*** Opening MATERIAL TO PROCESS ***
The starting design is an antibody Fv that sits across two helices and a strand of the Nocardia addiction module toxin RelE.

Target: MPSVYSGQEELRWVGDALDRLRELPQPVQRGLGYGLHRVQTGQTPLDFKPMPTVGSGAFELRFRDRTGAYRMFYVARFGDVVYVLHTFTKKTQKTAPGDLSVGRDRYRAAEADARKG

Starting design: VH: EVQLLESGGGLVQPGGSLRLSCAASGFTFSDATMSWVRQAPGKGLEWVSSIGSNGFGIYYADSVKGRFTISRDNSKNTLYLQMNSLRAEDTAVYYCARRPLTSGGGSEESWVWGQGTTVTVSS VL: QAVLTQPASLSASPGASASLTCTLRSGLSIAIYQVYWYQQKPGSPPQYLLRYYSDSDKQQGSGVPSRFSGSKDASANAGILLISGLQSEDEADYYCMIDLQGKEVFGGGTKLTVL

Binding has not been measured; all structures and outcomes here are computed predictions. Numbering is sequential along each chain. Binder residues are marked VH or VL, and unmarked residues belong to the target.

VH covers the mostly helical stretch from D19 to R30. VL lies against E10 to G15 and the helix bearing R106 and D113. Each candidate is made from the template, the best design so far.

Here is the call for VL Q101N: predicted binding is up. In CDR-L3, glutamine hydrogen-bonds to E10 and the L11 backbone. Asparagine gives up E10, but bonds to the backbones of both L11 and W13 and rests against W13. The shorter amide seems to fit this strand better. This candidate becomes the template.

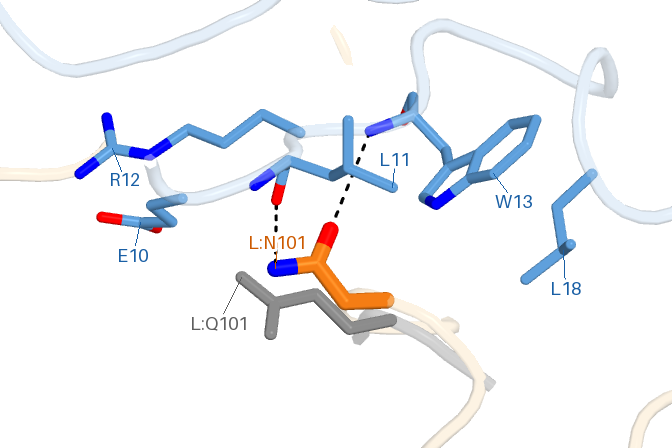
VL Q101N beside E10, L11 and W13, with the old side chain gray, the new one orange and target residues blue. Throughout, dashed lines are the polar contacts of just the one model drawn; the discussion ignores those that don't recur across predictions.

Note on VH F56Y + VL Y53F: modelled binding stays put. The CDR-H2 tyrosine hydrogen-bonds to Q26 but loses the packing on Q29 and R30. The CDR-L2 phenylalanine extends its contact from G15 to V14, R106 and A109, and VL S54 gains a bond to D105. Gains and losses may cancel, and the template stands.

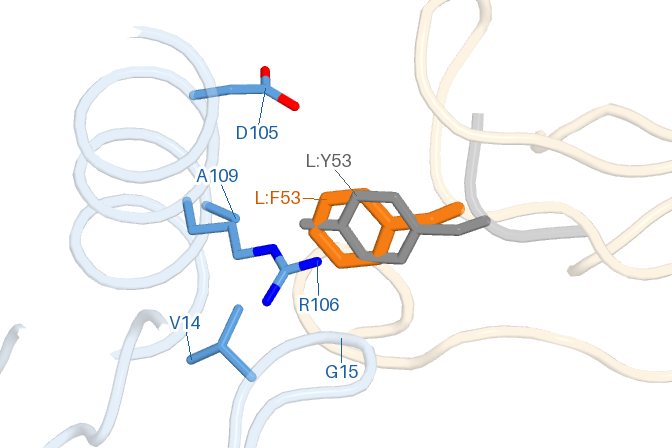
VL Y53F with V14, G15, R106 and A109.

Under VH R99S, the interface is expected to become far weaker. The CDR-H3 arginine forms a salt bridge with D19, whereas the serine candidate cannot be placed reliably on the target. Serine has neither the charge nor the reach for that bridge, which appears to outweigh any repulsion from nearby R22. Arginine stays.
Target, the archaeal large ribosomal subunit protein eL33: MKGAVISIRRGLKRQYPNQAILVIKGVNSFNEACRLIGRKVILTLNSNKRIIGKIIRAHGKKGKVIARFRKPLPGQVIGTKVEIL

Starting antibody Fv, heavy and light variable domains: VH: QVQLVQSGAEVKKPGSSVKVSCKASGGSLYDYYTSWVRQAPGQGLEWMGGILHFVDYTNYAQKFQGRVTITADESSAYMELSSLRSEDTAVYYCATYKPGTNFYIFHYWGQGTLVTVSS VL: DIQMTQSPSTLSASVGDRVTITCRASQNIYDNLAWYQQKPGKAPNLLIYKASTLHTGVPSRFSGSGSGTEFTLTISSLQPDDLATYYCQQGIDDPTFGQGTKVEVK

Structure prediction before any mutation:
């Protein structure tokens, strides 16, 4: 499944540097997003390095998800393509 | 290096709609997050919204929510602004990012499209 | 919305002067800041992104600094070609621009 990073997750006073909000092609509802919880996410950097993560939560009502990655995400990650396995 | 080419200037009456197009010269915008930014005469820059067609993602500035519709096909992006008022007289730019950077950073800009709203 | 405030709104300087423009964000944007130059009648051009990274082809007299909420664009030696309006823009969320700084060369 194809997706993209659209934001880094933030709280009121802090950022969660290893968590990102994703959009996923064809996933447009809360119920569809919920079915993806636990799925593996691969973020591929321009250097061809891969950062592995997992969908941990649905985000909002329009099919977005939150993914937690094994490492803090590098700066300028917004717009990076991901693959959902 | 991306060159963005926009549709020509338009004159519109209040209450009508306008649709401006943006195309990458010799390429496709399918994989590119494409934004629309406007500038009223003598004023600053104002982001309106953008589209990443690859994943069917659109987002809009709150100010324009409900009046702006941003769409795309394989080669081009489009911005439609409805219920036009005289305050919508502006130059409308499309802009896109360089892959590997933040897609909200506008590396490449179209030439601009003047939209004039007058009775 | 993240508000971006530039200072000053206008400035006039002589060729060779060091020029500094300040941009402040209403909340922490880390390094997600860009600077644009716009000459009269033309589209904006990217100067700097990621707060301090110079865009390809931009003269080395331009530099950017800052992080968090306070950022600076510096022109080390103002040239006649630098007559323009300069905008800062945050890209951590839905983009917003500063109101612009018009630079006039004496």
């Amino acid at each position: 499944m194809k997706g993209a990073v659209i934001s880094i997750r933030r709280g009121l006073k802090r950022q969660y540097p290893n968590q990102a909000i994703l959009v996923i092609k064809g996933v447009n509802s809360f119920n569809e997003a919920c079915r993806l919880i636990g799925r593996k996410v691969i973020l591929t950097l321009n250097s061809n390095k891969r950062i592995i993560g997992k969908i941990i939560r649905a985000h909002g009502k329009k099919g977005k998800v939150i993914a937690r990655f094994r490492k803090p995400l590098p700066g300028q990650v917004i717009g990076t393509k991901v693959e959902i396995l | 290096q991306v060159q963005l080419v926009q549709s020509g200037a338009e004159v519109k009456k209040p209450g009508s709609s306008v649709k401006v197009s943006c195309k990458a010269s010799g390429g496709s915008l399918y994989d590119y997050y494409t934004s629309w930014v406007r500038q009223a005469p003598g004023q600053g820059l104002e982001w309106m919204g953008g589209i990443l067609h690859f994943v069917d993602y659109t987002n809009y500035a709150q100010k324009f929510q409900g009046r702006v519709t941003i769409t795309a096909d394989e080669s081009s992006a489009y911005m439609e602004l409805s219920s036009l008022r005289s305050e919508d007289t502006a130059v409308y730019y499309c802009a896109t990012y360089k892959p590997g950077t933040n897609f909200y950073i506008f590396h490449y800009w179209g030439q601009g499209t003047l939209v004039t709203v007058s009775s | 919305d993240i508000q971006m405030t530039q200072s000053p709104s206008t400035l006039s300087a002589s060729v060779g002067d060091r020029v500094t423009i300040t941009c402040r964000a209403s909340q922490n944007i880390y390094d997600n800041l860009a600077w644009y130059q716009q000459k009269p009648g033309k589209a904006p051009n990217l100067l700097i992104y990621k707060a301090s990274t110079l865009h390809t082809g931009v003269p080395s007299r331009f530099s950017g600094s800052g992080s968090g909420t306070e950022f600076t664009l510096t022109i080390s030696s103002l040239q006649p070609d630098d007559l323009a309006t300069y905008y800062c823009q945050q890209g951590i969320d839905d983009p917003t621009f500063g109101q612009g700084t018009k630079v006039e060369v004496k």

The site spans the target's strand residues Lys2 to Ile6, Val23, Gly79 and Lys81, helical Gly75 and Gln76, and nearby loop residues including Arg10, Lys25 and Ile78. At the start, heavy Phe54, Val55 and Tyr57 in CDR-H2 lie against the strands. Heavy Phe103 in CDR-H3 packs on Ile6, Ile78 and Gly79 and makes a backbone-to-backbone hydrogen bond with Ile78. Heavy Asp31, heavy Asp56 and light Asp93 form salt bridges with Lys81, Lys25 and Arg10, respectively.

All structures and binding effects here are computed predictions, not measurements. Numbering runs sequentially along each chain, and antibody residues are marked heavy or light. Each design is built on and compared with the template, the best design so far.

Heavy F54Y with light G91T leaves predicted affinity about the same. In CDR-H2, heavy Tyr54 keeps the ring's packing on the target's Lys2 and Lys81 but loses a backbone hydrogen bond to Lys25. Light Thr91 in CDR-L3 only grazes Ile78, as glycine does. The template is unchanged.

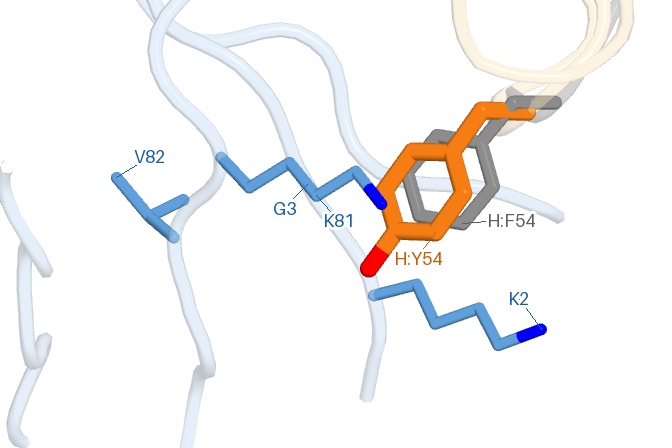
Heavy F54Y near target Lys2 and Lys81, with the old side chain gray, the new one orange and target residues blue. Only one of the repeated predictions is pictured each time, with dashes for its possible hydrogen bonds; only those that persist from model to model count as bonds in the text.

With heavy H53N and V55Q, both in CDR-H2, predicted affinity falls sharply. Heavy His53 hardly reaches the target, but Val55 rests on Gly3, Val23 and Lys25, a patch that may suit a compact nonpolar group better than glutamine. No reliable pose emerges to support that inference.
*** Closing MATERIAL TO PROCESS ***
## ABOUT THIS EXERCISE
From the data above, output only the lines between the line containing "VL Y53F with V14, G15, R106 and A109." and the line containing "Under VH R99S, the", inclusive, exactly as written.

## RESULT OF THE EXERCISE
VL Y53F with V14, G15, R106 and A109.

Under VH R99S, the interface is expected to become far weaker. The CDR-H3 arginine forms a salt bridge with D19, whereas the serine candidate cannot be placed reliably on the target. Serine has neither the charge nor the reach for that bridge, which appears to outweigh any repulsion from nearby R22. Arginine stays.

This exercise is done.